WORKING DATA
=-=-=

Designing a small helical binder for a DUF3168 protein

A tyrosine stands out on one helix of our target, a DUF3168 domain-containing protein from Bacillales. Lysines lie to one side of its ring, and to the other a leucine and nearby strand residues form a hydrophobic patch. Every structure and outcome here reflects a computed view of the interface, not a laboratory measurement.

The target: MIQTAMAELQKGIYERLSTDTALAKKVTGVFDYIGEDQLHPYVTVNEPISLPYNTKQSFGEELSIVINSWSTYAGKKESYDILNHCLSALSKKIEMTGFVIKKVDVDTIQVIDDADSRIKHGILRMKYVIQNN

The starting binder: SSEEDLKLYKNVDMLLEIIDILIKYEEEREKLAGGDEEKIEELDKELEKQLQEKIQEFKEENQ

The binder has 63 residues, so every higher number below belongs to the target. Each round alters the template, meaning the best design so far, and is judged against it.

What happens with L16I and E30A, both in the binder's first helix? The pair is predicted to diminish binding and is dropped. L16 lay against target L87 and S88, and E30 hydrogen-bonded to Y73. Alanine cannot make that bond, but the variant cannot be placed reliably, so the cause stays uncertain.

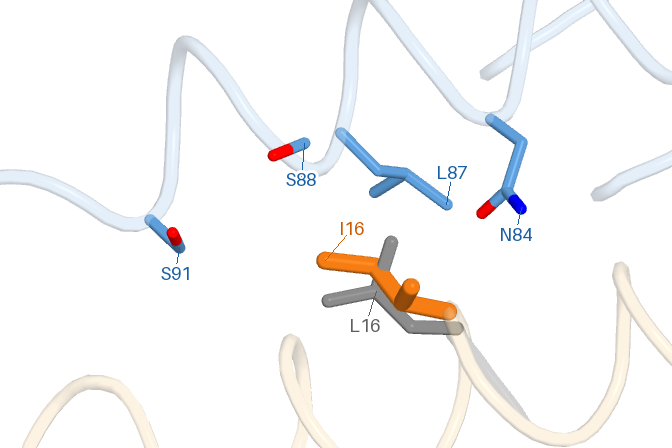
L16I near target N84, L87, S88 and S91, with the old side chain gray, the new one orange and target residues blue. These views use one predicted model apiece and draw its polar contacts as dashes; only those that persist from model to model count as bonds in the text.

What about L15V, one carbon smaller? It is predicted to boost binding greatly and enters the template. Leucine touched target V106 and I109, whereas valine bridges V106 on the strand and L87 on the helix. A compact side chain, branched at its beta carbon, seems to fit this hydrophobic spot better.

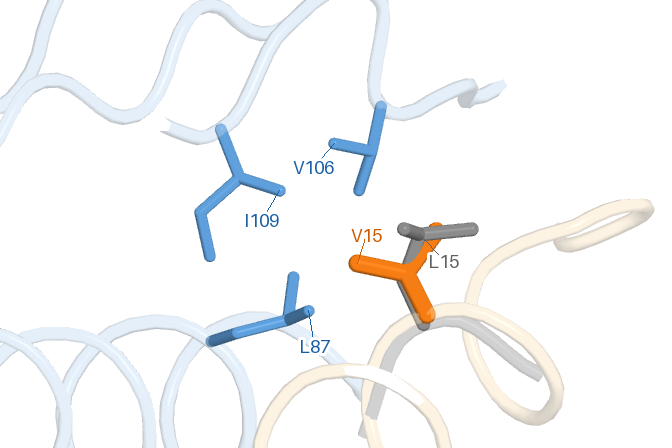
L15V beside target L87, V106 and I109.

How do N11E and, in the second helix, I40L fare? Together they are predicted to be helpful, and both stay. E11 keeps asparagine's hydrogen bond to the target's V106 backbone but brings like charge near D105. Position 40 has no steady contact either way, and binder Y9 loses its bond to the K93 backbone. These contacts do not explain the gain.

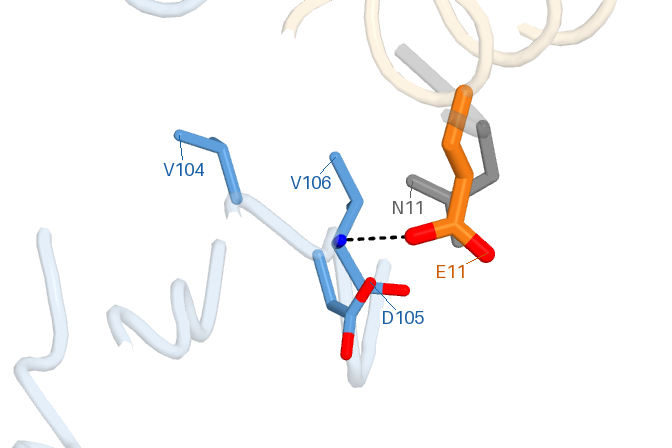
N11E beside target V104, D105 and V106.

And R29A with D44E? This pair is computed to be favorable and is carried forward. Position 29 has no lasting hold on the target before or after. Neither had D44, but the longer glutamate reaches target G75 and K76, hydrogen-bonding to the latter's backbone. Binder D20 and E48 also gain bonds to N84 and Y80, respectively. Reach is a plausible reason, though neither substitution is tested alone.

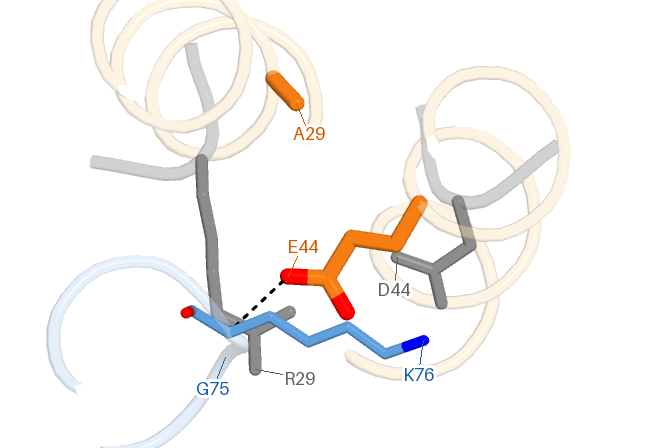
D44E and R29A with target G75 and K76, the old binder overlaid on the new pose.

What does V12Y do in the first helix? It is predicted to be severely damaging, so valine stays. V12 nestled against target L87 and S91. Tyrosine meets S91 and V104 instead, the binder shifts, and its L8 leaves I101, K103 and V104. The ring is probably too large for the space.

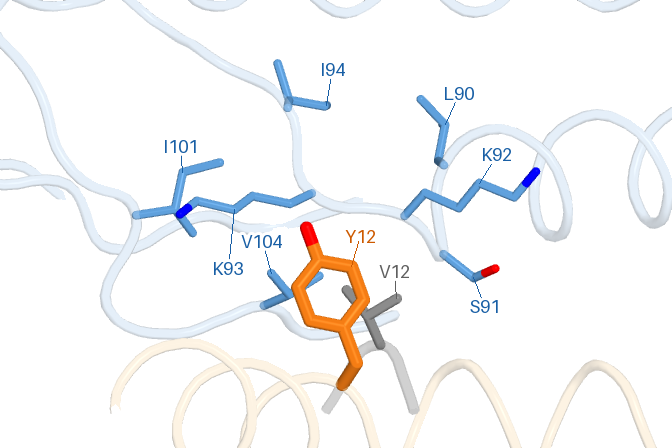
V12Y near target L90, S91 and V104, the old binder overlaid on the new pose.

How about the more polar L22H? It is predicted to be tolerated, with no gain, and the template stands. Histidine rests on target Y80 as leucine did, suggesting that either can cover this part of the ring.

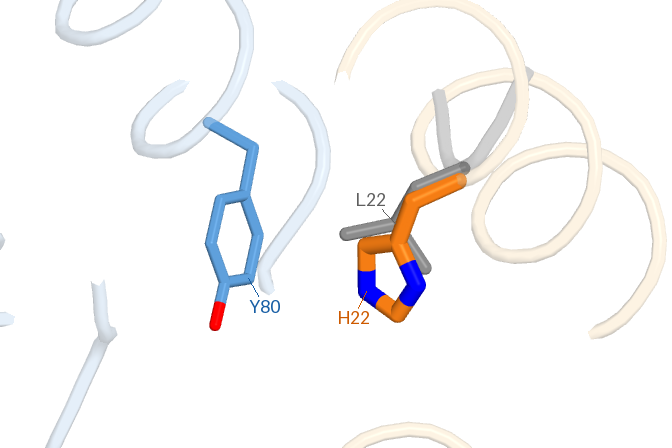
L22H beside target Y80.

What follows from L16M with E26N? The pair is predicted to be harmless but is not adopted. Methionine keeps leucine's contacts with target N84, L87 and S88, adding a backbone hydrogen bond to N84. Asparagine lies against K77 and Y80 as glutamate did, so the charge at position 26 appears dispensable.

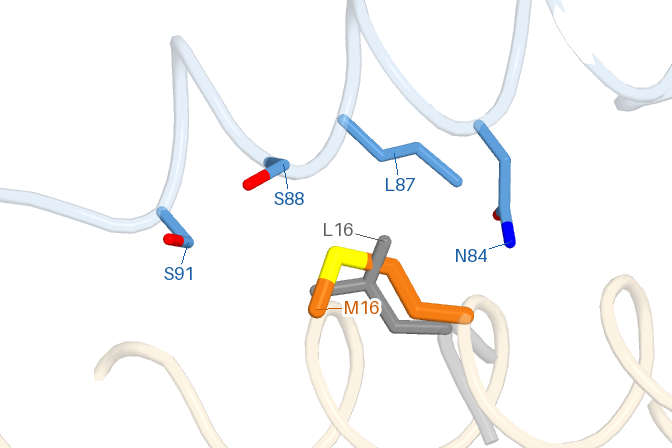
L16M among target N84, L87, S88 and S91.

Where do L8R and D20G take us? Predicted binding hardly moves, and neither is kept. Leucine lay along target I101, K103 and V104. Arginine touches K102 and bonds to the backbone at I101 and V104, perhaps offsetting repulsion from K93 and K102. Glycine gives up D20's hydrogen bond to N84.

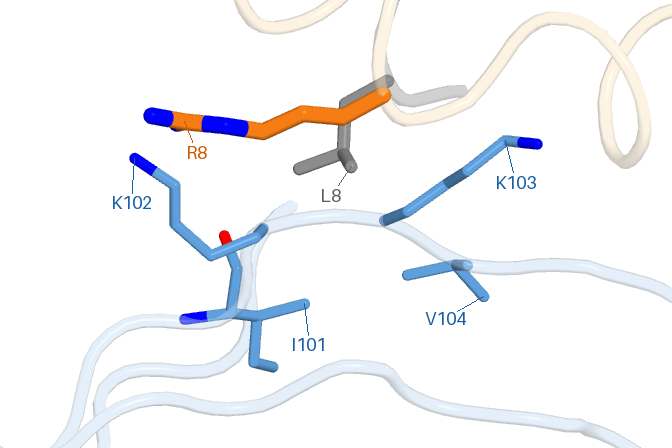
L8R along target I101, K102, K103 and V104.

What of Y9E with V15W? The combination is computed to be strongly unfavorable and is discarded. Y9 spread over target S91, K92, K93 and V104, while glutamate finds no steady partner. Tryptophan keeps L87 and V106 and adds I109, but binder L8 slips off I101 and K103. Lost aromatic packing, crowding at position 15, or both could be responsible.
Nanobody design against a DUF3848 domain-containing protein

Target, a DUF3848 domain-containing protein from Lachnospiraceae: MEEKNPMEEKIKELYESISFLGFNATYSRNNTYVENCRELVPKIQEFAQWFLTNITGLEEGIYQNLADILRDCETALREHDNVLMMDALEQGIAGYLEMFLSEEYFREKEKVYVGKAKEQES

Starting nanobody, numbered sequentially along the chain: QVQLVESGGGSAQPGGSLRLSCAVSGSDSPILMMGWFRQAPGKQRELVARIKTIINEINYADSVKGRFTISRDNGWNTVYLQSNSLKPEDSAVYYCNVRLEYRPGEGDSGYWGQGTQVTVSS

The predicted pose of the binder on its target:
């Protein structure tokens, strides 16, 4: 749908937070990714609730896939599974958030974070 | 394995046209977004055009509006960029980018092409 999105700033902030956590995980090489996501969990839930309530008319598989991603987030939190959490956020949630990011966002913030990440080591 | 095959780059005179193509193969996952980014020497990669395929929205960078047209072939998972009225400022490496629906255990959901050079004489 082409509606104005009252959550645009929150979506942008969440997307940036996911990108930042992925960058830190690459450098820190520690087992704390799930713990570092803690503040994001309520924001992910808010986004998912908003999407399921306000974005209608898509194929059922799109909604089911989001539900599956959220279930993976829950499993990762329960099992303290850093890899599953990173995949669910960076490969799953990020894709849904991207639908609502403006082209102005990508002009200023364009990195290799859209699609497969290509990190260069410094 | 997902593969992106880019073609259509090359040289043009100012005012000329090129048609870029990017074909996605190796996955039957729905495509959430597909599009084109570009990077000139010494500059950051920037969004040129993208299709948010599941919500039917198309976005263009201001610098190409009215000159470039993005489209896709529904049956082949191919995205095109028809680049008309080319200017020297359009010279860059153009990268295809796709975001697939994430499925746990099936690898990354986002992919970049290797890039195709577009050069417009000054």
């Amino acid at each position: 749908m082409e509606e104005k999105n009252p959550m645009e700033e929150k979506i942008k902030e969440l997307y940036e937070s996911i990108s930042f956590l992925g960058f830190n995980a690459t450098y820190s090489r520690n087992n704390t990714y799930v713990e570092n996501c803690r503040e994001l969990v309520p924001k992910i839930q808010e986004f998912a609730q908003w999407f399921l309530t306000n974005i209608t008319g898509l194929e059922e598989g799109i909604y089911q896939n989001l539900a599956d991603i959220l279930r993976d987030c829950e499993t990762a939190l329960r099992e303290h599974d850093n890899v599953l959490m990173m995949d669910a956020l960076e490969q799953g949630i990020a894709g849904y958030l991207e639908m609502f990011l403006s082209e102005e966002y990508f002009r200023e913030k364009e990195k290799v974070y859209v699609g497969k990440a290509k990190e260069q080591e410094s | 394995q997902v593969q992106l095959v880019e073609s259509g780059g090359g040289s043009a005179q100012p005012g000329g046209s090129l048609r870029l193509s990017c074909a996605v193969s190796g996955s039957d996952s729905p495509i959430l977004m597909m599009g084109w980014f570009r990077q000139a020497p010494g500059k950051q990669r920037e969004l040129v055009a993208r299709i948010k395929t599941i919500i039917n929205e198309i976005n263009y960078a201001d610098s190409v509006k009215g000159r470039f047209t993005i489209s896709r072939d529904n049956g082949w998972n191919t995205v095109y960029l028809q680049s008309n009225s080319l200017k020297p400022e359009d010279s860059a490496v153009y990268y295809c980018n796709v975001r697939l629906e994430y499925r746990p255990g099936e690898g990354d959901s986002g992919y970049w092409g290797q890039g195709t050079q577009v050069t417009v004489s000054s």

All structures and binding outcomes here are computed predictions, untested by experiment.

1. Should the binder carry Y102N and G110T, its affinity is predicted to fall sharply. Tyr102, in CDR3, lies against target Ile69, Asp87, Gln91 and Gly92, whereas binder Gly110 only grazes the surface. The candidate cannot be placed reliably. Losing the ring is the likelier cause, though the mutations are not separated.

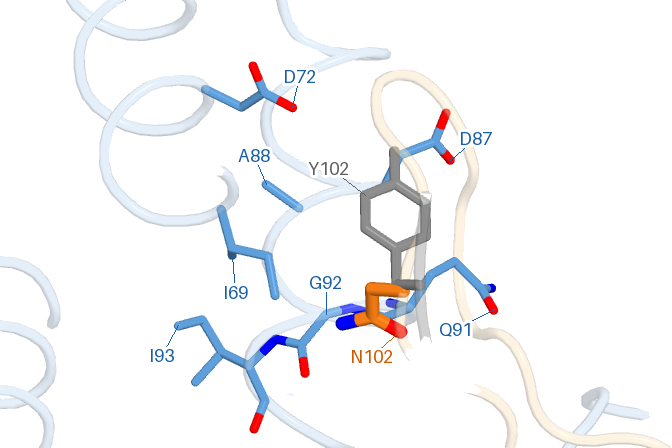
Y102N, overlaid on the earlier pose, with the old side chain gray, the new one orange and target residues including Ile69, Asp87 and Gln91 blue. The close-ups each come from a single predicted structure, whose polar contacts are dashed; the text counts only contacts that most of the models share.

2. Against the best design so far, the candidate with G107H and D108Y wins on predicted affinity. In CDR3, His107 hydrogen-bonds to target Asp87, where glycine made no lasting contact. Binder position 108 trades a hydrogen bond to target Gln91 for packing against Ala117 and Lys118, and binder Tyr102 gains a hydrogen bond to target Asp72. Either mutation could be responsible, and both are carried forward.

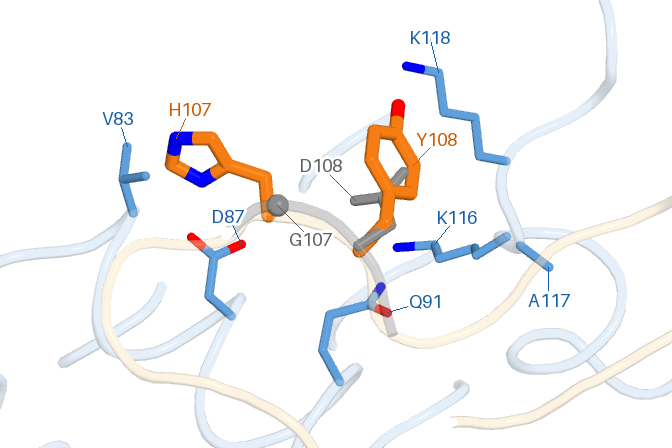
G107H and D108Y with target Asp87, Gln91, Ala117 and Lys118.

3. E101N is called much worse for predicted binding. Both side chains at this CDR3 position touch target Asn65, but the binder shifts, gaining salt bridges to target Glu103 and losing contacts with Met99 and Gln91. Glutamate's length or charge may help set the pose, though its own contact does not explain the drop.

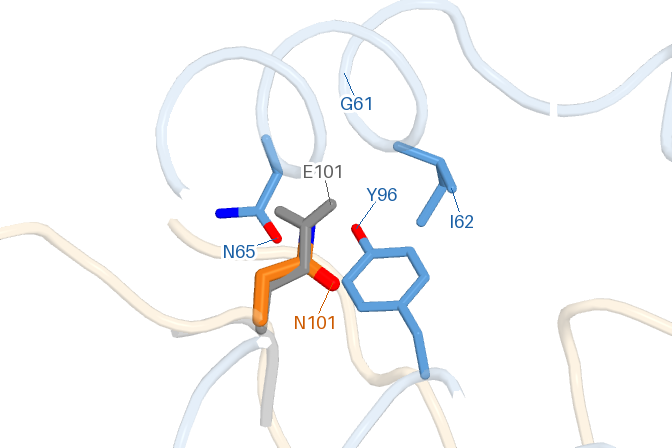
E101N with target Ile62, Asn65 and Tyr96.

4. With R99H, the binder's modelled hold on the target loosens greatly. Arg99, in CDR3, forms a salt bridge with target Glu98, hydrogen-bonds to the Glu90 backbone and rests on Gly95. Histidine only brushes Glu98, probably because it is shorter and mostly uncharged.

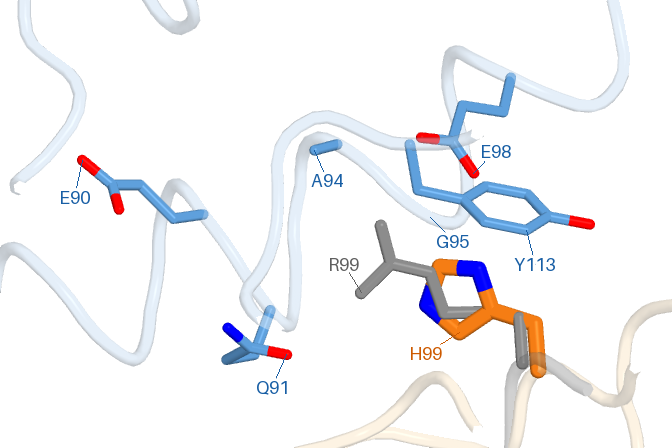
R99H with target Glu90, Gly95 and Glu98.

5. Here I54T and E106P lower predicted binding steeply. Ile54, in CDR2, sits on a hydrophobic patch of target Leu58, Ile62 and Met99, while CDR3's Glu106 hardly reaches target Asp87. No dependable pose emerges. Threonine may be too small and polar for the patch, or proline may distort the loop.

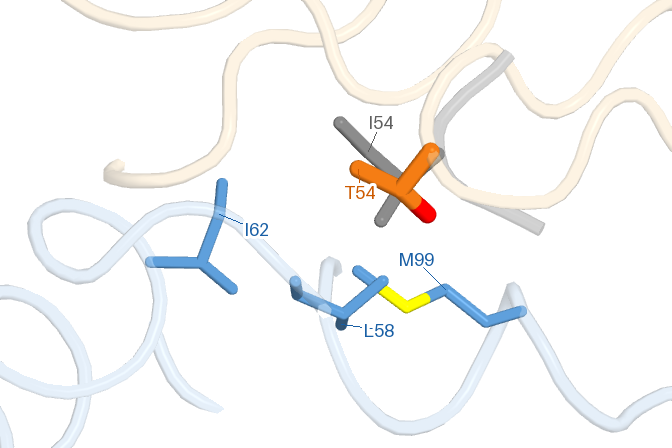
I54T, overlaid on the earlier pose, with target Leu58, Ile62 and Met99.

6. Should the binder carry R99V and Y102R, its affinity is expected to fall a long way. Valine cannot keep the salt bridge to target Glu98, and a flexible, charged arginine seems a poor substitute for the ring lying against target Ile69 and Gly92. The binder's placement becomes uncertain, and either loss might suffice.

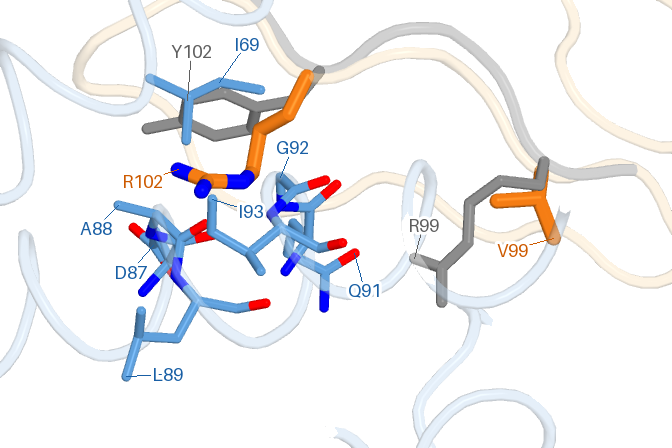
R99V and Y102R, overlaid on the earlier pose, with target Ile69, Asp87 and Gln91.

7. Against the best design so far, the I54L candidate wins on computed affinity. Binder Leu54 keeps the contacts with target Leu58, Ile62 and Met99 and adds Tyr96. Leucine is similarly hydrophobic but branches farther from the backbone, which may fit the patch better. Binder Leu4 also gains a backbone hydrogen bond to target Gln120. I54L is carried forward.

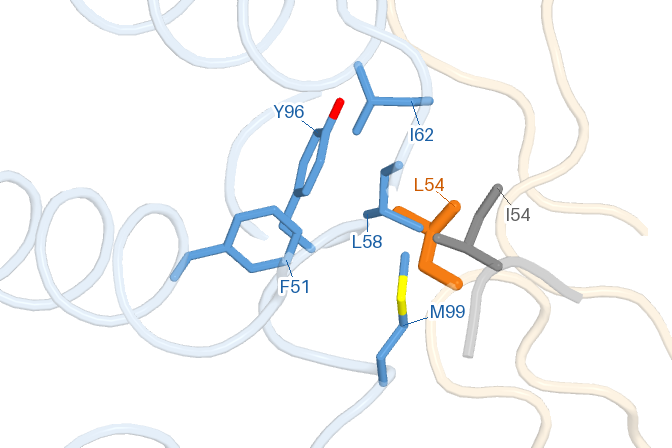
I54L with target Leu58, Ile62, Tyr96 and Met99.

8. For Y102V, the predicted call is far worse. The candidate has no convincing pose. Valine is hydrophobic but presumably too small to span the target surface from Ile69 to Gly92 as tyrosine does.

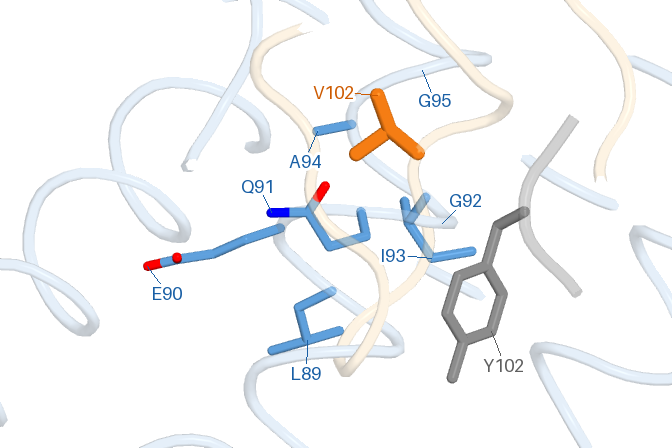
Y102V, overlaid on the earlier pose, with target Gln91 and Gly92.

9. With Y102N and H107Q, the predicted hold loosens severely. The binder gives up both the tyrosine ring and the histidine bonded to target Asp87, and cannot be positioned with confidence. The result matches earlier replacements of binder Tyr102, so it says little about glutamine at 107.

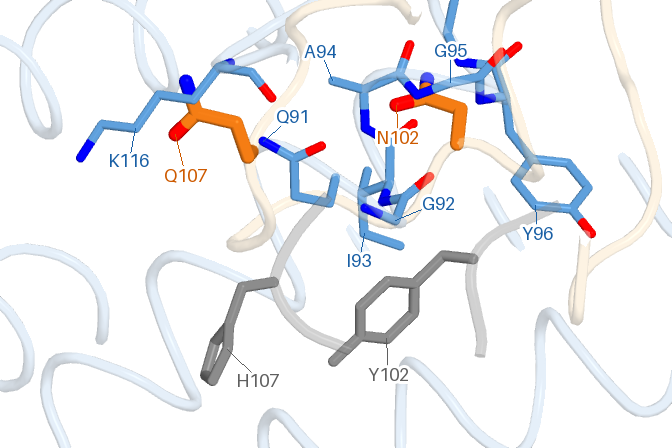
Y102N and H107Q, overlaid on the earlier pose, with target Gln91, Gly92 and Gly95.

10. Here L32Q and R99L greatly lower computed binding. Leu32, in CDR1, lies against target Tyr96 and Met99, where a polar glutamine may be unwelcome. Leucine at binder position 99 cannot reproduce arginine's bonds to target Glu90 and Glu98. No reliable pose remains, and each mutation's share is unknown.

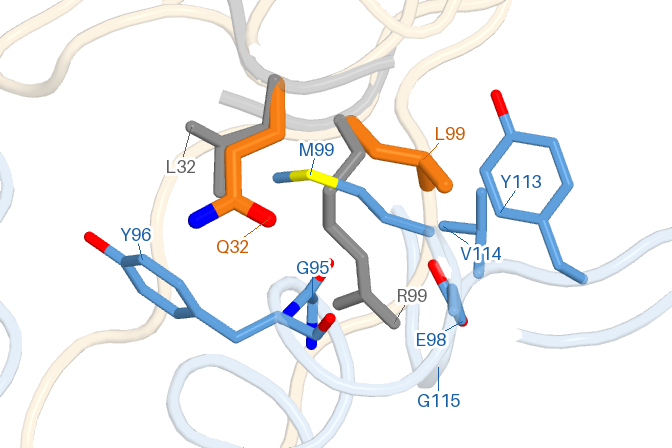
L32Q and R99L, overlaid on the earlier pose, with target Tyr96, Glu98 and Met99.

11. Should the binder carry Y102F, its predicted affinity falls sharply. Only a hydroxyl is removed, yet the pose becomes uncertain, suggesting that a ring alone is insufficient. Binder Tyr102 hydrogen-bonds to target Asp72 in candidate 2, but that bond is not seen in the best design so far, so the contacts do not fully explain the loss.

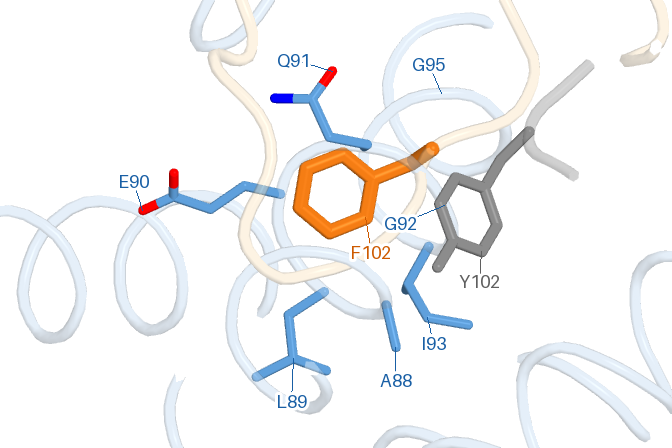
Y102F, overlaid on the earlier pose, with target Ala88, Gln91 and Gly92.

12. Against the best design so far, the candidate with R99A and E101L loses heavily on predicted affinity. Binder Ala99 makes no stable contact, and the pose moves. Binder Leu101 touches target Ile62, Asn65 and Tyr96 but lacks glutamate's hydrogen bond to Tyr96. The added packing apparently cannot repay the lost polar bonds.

=-=-=

REQUIRED ACTION
Repeat, word for word, the lines of the material above from the one holding "Y102N, overlaid on" through the one holding "E101N with target Ile62, Asn65 and Tyr96.". Leave out pictures.

RESULT OF THIS EXERCISE
Y102N, overlaid on the earlier pose, with the old side chain gray, the new one orange and target residues including Ile69, Asp87 and Gln91 blue. The close-ups each come from a single predicted structure, whose polar contacts are dashed; the text counts only contacts that most of the models share.

2. Against the best design so far, the candidate with G107H and D108Y wins on predicted affinity. In CDR3, His107 hydrogen-bonds to target Asp87, where glycine made no lasting contact. Binder position 108 trades a hydrogen bond to target Gln91 for packing against Ala117 and Lys118, and binder Tyr102 gains a hydrogen bond to target Asp72. Either mutation could be responsible, and both are carried forward.

G107H and D108Y with target Asp87, Gln91, Ala117 and Lys118.

3. E101N is called much worse for predicted binding. Both side chains at this CDR3 position touch target Asn65, but the binder shifts, gaining salt bridges to target Glu103 and losing contacts with Met99 and Gln91. Glutamate's length or charge may help set the pose, though its own contact does not explain the drop.

E101N with target Ile62, Asn65 and Tyr96.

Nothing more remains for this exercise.